Forbin was initially placed in the Mediterranean Squadron, before later being transferred to the Reserve Squadron, where she was activated periodically to participate in training exercises with the ships of the Mediterranean Squadron. Surcouf was assigned to the Northern Squadron in the English Channel; Coëtlogon joined her there after finally entering service in 1895. During this period, the ships were primarily occupied with training exercises; during one set of maneuvers in 1894, Forbin had to tow a torpedo boat back to port after it was damaged in a collision with another vessel. Surcouf was placed in the 2nd category of reserve in 1896, but she was reactivated the following year for exercises with the Northern Squadron. Coëtlogon served with the Northern Squadron until August 1896, when she was placed in reserve in Lorient; she saw no further active service.

Surcouf remained in service with the Northern Squadron through 1899. All three ships were reduced to reserve by 1901. That year, Forbin suffered an ammunition fire that resulted from unstable Poudre B charges. In 1902, Surcouf was deployed to East Asia, and she returned to France by 1904 for another stint with the Northern Squadron. She remained there through 1908. Coëtlogon, which was not a successful vessel, was decommissioned in June 1905, struck from the naval register in August, sold to be broken up in August 1906.
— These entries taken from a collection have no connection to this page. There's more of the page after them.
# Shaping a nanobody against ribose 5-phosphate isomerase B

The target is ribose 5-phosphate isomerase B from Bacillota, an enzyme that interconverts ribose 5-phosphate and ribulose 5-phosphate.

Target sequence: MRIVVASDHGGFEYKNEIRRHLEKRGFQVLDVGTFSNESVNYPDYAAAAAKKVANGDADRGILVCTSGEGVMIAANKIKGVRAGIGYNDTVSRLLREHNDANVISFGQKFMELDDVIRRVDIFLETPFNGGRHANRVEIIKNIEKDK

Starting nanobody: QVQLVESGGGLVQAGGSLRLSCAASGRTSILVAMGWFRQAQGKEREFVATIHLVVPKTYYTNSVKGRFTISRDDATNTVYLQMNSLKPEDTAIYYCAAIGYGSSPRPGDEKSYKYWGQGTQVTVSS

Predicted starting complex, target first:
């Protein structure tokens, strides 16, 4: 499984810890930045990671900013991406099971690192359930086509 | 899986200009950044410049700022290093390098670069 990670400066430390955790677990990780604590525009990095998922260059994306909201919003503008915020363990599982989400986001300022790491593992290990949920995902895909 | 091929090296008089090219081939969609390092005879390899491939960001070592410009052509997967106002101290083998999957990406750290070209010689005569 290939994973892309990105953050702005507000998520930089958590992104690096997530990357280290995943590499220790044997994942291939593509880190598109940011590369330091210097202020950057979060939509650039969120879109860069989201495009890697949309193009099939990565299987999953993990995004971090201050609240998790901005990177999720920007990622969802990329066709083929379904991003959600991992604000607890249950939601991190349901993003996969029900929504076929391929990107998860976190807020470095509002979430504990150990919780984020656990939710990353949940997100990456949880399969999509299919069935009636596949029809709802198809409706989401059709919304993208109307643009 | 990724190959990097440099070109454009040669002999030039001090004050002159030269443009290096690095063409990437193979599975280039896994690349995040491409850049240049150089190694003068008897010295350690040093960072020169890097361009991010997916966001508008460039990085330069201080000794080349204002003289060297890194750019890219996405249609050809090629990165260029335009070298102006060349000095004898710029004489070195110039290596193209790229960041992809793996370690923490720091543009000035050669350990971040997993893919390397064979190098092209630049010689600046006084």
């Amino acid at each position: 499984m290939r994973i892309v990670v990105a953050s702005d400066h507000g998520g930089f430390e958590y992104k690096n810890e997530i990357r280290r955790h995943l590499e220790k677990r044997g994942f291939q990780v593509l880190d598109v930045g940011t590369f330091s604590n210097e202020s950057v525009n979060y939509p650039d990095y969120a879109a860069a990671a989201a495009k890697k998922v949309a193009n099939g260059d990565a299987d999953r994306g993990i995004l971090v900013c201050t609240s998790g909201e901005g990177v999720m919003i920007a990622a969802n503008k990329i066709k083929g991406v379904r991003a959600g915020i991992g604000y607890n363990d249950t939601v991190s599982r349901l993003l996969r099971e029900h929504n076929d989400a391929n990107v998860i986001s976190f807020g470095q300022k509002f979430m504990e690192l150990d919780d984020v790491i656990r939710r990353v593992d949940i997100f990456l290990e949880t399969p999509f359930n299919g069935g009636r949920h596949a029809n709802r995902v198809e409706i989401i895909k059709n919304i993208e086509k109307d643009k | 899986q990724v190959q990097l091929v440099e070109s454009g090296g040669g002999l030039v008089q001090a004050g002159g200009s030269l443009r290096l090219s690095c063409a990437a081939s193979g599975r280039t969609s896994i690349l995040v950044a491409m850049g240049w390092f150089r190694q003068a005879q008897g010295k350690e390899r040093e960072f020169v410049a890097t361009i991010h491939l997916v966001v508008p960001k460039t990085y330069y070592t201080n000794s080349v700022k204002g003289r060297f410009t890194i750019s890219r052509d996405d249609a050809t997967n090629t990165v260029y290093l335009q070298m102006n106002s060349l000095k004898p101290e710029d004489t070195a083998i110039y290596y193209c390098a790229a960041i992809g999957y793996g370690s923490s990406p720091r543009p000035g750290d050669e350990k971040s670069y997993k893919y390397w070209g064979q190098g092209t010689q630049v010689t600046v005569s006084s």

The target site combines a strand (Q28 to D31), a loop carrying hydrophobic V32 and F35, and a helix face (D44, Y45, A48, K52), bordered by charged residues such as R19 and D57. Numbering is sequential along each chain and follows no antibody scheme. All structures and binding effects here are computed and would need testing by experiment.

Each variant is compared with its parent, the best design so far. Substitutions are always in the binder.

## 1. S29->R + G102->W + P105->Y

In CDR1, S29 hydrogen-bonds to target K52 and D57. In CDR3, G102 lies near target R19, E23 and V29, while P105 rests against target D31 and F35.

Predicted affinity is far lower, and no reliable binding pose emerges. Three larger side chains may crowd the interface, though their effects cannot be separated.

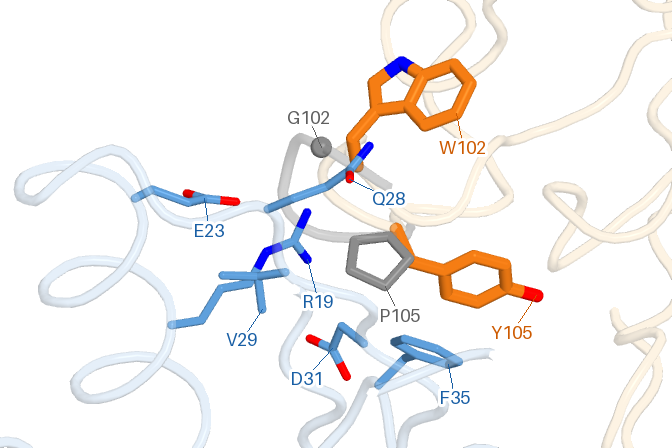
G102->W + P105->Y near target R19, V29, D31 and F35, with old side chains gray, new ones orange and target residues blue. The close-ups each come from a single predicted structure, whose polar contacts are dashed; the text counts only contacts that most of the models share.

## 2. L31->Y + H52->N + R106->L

Forbin was reactivated in 1906 for service in the Northern Squadron. Forbin had been moved to the Moroccan Naval Division in 1911 and was converted into a collier two years later. In 1916 during World War I, Surcouf was sent to the Gulf of Guinea to patrol for German vessels, remaining there until the end of the war. While there, she landed some of her light guns to strengthen forces ashore. Forbin was converted into a coal storage hulk for the main French fleet at Corfu, while Surcouf was used as a support hulk for a submarine squadron based at Gibraltar from 1917. Forbin was towed to Piraeus, Greece, after the war in 1919 to be scrapped there, and Surcouf was broken up at Rochefort in 1921.